Read the counterpoint here.
I know it’ll never happen. College sports are too deeply engrained in American society for it to go away.But in a perfect world, we would rethink the college sports system.
College sports got its start all the way back in 1843, when students at Yale formed a boating club. Harvard soon followed suit, and in 1852 they raced each other— the first competition.
The key word here is clubs. Neither school was very serious about the sport. They went to Harvard and Yale for the education, not because they heard that Yale has a world-class boating program. And the clubs weren’t school sponsored. It was just a bunch of students who decided it would be fun to play sports on the side.
Things are completely different now. College football now is treated as a professional sport. They get the same TV coverage, commercialization, and even attendance.
And while some players genuinely want to attend college to get an education (Samson Szakacsy anyone?), the vast majority of star players are simply using the college football system as a launching pad for future NFL careers.
The scholarship money that these guys receive could have gone to someone who intends to go to college to get a degree they will use in the future.
College basketball is getting to the point where the one-and-done is becoming the norm for star athletes. How can this be a part of the educational system?
And I haven’t even scratched the surface on all the recruiting violations that are coming out of the woodwork. That’s a whole other can of worms. But it’s becoming more and more apparent that the idea of a college education for star athletes is becoming a sham.

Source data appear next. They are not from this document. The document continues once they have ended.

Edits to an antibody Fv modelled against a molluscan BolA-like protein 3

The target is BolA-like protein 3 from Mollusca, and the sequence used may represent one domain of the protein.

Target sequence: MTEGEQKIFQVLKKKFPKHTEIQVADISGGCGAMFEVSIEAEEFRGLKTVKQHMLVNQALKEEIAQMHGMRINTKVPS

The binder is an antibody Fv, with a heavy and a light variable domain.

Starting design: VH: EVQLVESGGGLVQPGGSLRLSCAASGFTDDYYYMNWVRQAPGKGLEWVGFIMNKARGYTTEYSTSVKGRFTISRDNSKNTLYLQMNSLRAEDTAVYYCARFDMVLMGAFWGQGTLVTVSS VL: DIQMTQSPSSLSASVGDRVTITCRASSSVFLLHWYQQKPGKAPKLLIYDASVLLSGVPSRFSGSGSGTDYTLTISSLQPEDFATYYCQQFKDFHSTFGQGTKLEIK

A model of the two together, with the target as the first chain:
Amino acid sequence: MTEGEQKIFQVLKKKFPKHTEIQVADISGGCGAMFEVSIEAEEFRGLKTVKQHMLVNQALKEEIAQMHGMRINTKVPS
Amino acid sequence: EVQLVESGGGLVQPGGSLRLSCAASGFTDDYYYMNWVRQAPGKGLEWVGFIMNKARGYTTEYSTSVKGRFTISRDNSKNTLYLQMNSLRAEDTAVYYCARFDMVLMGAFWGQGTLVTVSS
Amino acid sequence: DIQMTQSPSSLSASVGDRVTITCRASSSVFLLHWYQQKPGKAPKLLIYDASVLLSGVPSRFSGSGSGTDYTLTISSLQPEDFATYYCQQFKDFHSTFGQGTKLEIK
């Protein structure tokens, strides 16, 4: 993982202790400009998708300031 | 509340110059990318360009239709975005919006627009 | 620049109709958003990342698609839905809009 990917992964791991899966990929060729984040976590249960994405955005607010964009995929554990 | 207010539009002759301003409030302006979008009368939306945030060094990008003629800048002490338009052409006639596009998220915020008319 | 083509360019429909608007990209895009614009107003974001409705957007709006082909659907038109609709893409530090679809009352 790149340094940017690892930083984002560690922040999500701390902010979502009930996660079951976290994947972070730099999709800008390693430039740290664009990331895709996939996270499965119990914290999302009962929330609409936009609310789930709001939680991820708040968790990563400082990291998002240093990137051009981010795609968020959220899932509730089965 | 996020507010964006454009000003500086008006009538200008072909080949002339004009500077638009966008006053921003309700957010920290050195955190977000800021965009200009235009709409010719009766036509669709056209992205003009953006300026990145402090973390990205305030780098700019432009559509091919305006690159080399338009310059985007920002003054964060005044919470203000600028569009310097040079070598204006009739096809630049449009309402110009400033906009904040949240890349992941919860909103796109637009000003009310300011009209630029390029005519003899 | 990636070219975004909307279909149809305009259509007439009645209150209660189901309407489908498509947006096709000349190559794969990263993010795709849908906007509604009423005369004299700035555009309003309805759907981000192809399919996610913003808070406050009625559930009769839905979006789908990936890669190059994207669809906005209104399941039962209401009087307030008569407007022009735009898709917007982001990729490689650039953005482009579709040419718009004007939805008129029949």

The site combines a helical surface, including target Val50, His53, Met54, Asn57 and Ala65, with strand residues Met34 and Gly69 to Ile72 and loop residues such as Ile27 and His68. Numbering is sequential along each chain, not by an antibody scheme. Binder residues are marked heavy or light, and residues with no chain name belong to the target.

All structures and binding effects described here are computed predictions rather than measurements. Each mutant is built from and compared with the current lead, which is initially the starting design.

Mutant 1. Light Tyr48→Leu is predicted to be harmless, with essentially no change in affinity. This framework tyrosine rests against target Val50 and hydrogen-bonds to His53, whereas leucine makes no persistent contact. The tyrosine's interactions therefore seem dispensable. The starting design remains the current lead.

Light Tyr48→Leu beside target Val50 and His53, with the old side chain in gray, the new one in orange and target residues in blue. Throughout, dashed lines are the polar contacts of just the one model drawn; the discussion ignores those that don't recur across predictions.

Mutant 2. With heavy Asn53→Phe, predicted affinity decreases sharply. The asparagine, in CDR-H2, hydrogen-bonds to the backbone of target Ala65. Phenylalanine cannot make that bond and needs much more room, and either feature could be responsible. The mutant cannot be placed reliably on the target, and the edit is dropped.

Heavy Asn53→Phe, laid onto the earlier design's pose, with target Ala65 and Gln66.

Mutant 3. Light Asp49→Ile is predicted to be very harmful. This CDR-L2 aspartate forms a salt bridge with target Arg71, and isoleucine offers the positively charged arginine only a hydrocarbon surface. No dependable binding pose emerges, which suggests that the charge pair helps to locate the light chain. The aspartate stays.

Obviously the smaller college sports don’t run these problems on such a large scale. But they do happen. USA Swimming has a whole web page on how to avoid recruiting violations. That should not be necessary.
So what’s the solution? A few years back, I spent the summer in Sweden. It turns out that the NFL is actually pretty popular there, and most sports fans have attached themselves a team.
But they had no idea college football existed, and so I spend a good chunk of time explaining the NCAA, the BCS, and the whole system.
The one thing I could not get across to them (besides the BCS rankings system) was the idea that teams are attached to the school. In Europe, the vast majority of professional and even professional sports are done through clubs.
For the Swedes, school is getting your degree, and if you want to play sports after their equivalent of high school, you join a sports club (or if you’re good enough, they recruit you.) If you want to get a degree, you go to college. If you want to do both, you do both, but they’re separate.
This doesn’t mean the Swedish are any less passionate about sports. There’s a pair of soccer goals in just about every city park I saw, and several had football goalposts.
They just know the difference between college and sports, and if we were smart, we would do the same.